§ To do
Write out the data that follows exactly, keeping every picture out.
=== Begin Enclosure ===
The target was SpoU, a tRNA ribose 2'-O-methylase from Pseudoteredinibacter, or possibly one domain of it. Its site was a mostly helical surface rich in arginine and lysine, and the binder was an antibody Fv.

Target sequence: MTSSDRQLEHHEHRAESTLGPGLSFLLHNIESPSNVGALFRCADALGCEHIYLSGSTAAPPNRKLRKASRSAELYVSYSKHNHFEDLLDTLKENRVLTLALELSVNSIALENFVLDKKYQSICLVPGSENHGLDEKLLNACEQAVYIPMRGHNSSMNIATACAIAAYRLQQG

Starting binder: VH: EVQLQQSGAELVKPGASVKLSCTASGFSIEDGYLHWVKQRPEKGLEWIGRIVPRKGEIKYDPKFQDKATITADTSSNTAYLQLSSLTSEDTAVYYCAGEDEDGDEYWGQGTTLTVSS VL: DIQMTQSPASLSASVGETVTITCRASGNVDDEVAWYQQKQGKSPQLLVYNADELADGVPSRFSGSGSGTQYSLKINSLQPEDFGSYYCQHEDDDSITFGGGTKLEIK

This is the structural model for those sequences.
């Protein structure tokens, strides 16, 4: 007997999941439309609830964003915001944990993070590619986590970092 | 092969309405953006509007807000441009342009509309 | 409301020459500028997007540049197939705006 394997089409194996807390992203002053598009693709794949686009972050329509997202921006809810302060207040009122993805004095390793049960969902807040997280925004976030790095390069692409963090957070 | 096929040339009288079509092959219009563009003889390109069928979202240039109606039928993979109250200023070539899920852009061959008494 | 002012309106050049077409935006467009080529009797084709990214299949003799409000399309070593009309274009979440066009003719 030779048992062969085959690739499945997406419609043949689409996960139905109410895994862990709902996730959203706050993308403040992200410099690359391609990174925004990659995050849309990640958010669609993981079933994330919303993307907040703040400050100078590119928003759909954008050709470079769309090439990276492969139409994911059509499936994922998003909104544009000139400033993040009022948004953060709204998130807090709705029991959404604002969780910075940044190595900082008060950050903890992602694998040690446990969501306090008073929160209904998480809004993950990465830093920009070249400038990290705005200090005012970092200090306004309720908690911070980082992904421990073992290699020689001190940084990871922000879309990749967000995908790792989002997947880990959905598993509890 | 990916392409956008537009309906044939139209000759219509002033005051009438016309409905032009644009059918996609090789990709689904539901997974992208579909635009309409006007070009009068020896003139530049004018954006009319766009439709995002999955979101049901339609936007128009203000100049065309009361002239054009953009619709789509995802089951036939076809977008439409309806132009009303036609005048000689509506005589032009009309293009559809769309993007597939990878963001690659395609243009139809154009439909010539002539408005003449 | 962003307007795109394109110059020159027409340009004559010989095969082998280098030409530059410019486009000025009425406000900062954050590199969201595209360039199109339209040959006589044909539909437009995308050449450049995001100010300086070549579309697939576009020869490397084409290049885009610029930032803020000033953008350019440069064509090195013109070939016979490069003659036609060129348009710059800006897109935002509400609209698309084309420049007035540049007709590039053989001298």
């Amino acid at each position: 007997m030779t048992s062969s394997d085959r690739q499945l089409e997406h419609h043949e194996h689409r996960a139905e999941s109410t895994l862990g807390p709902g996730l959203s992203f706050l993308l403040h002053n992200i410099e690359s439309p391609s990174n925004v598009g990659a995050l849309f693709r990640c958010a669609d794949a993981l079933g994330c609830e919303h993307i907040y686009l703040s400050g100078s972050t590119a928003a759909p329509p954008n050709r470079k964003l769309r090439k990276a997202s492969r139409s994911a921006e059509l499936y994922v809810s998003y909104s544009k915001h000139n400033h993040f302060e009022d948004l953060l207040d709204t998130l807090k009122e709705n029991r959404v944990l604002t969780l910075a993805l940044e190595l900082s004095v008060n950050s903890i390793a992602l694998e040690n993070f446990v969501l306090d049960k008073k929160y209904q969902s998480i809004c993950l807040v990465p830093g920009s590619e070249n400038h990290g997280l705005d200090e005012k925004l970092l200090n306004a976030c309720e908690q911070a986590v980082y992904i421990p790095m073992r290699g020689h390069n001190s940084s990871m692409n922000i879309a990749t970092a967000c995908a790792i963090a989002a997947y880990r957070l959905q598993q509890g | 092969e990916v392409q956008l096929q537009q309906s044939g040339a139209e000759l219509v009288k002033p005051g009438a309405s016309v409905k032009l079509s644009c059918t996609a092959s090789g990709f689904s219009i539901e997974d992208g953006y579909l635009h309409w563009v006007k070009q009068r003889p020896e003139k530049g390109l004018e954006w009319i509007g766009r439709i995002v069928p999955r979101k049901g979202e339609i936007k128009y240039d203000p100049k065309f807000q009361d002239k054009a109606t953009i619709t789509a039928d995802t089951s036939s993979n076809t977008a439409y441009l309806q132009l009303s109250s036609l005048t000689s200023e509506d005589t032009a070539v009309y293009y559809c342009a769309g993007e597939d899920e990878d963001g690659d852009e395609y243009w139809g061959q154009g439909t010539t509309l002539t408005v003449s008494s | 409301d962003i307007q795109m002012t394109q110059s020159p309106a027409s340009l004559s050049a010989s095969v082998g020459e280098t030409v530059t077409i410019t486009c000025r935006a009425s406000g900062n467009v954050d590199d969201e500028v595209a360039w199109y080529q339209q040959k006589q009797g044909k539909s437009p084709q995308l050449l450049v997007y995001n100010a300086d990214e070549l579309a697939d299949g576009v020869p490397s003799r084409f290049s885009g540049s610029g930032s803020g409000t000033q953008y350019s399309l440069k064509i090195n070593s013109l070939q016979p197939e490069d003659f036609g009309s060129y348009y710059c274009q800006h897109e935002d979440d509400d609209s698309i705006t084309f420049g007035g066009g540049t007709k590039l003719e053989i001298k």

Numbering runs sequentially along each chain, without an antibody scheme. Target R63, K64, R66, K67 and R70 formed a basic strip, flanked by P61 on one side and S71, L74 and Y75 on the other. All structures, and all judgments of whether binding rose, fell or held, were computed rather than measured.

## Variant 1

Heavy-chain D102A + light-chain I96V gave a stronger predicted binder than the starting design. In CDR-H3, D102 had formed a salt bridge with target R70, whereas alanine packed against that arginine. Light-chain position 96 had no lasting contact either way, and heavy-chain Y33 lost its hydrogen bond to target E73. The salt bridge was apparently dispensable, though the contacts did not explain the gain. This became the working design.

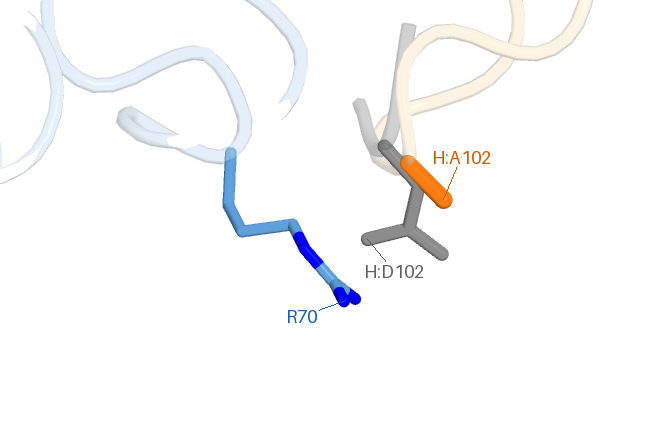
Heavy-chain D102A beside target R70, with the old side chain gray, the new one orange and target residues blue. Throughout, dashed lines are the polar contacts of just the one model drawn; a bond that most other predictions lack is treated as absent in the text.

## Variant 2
=== End Enclosure ===
§ Answer to the problem
The target was SpoU, a tRNA ribose 2'-O-methylase from Pseudoteredinibacter, or possibly one domain of it. Its site was a mostly helical surface rich in arginine and lysine, and the binder was an antibody Fv.

Target sequence: MTSSDRQLEHHEHRAESTLGPGLSFLLHNIESPSNVGALFRCADALGCEHIYLSGSTAAPPNRKLRKASRSAELYVSYSKHNHFEDLLDTLKENRVLTLALELSVNSIALENFVLDKKYQSICLVPGSENHGLDEKLLNACEQAVYIPMRGHNSSMNIATACAIAAYRLQQG

Starting binder: VH: EVQLQQSGAELVKPGASVKLSCTASGFSIEDGYLHWVKQRPEKGLEWIGRIVPRKGEIKYDPKFQDKATITADTSSNTAYLQLSSLTSEDTAVYYCAGEDEDGDEYWGQGTTLTVSS VL: DIQMTQSPASLSASVGETVTITCRASGNVDDEVAWYQQKQGKSPQLLVYNADELADGVPSRFSGSGSGTQYSLKINSLQPEDFGSYYCQHEDDDSITFGGGTKLEIK

This is the structural model for those sequences.
């Protein structure tokens, strides 16, 4: 007997999941439309609830964003915001944990993070590619986590970092 | 092969309405953006509007807000441009342009509309 | 409301020459500028997007540049197939705006 394997089409194996807390992203002053598009693709794949686009972050329509997202921006809810302060207040009122993805004095390793049960969902807040997280925004976030790095390069692409963090957070 | 096929040339009288079509092959219009563009003889390109069928979202240039109606039928993979109250200023070539899920852009061959008494 | 002012309106050049077409935006467009080529009797084709990214299949003799409000399309070593009309274009979440066009003719 030779048992062969085959690739499945997406419609043949689409996960139905109410895994862990709902996730959203706050993308403040992200410099690359391609990174925004990659995050849309990640958010669609993981079933994330919303993307907040703040400050100078590119928003759909954008050709470079769309090439990276492969139409994911059509499936994922998003909104544009000139400033993040009022948004953060709204998130807090709705029991959404604002969780910075940044190595900082008060950050903890992602694998040690446990969501306090008073929160209904998480809004993950990465830093920009070249400038990290705005200090005012970092200090306004309720908690911070980082992904421990073992290699020689001190940084990871922000879309990749967000995908790792989002997947880990959905598993509890 | 990916392409956008537009309906044939139209000759219509002033005051009438016309409905032009644009059918996609090789990709689904539901997974992208579909635009309409006007070009009068020896003139530049004018954006009319766009439709995002999955979101049901339609936007128009203000100049065309009361002239054009953009619709789509995802089951036939076809977008439409309806132009009303036609005048000689509506005589032009009309293009559809769309993007597939990878963001690659395609243009139809154009439909010539002539408005003449 | 962003307007795109394109110059020159027409340009004559010989095969082998280098030409530059410019486009000025009425406000900062954050590199969201595209360039199109339209040959006589044909539909437009995308050449450049995001100010300086070549579309697939576009020869490397084409290049885009610029930032803020000033953008350019440069064509090195013109070939016979490069003659036609060129348009710059800006897109935002509400609209698309084309420049007035540049007709590039053989001298």
């Amino acid at each position: 007997m030779t048992s062969s394997d085959r690739q499945l089409e997406h419609h043949e194996h689409r996960a139905e999941s109410t895994l862990g807390p709902g996730l959203s992203f706050l993308l403040h002053n992200i410099e690359s439309p391609s990174n925004v598009g990659a995050l849309f693709r990640c958010a669609d794949a993981l079933g994330c609830e919303h993307i907040y686009l703040s400050g100078s972050t590119a928003a759909p329509p954008n050709r470079k964003l769309r090439k990276a997202s492969r139409s994911a921006e059509l499936y994922v809810s998003y909104s544009k915001h000139n400033h993040f302060e009022d948004l953060l207040d709204t998130l807090k009122e709705n029991r959404v944990l604002t969780l910075a993805l940044e190595l900082s004095v008060n950050s903890i390793a992602l694998e040690n993070f446990v969501l306090d049960k008073k929160y209904q969902s998480i809004c993950l807040v990465p830093g920009s590619e070249n400038h990290g997280l705005d200090e005012k925004l970092l200090n306004a976030c309720e908690q911070a986590v980082y992904i421990p790095m073992r290699g020689h390069n001190s940084s990871m692409n922000i879309a990749t970092a967000c995908a790792i963090a989002a997947y880990r957070l959905q598993q509890g | 092969e990916v392409q956008l096929q537009q309906s044939g040339a139209e000759l219509v009288k002033p005051g009438a309405s016309v409905k032009l079509s644009c059918t996609a092959s090789g990709f689904s219009i539901e997974d992208g953006y579909l635009h309409w563009v006007k070009q009068r003889p020896e003139k530049g390109l004018e954006w009319i509007g766009r439709i995002v069928p999955r979101k049901g979202e339609i936007k128009y240039d203000p100049k065309f807000q009361d002239k054009a109606t953009i619709t789509a039928d995802t089951s036939s993979n076809t977008a439409y441009l309806q132009l009303s109250s036609l005048t000689s200023e509506d005589t032009a070539v009309y293009y559809c342009a769309g993007e597939d899920e990878d963001g690659d852009e395609y243009w139809g061959q154009g439909t010539t509309l002539t408005v003449s008494s | 409301d962003i307007q795109m002012t394109q110059s020159p309106a027409s340009l004559s050049a010989s095969v082998g020459e280098t030409v530059t077409i410019t486009c000025r935006a009425s406000g900062n467009v954050d590199d969201e500028v595209a360039w199109y080529q339209q040959k006589q009797g044909k539909s437009p084709q995308l050449l450049v997007y995001n100010a300086d990214e070549l579309a697939d299949g576009v020869p490397s003799r084409f290049s885009g540049s610029g930032s803020g409000t000033q953008y350019s399309l440069k064509i090195n070593s013109l070939q016979p197939e490069d003659f036609g009309s060129y348009y710059c274009q800006h897109e935002d979440d509400d609209s698309i705006t084309f420049g007035g066009g540049t007709k590039l003719e053989i001298k």

Numbering runs sequentially along each chain, without an antibody scheme. Target R63, K64, R66, K67 and R70 formed a basic strip, flanked by P61 on one side and S71, L74 and Y75 on the other. All structures, and all judgments of whether binding rose, fell or held, were computed rather than measured.

## Variant 1

Heavy-chain D102A + light-chain I96V gave a stronger predicted binder than the starting design. In CDR-H3, D102 had formed a salt bridge with target R70, whereas alanine packed against that arginine. Light-chain position 96 had no lasting contact either way, and heavy-chain Y33 lost its hydrogen bond to target E73. The salt bridge was apparently dispensable, though the contacts did not explain the gain. This became the working design.

Heavy-chain D102A beside target R70, with the old side chain gray, the new one orange and target residues blue. Throughout, dashed lines are the polar contacts of just the one model drawn; a bond that most other predictions lack is treated as absent in the text.

## Variant 2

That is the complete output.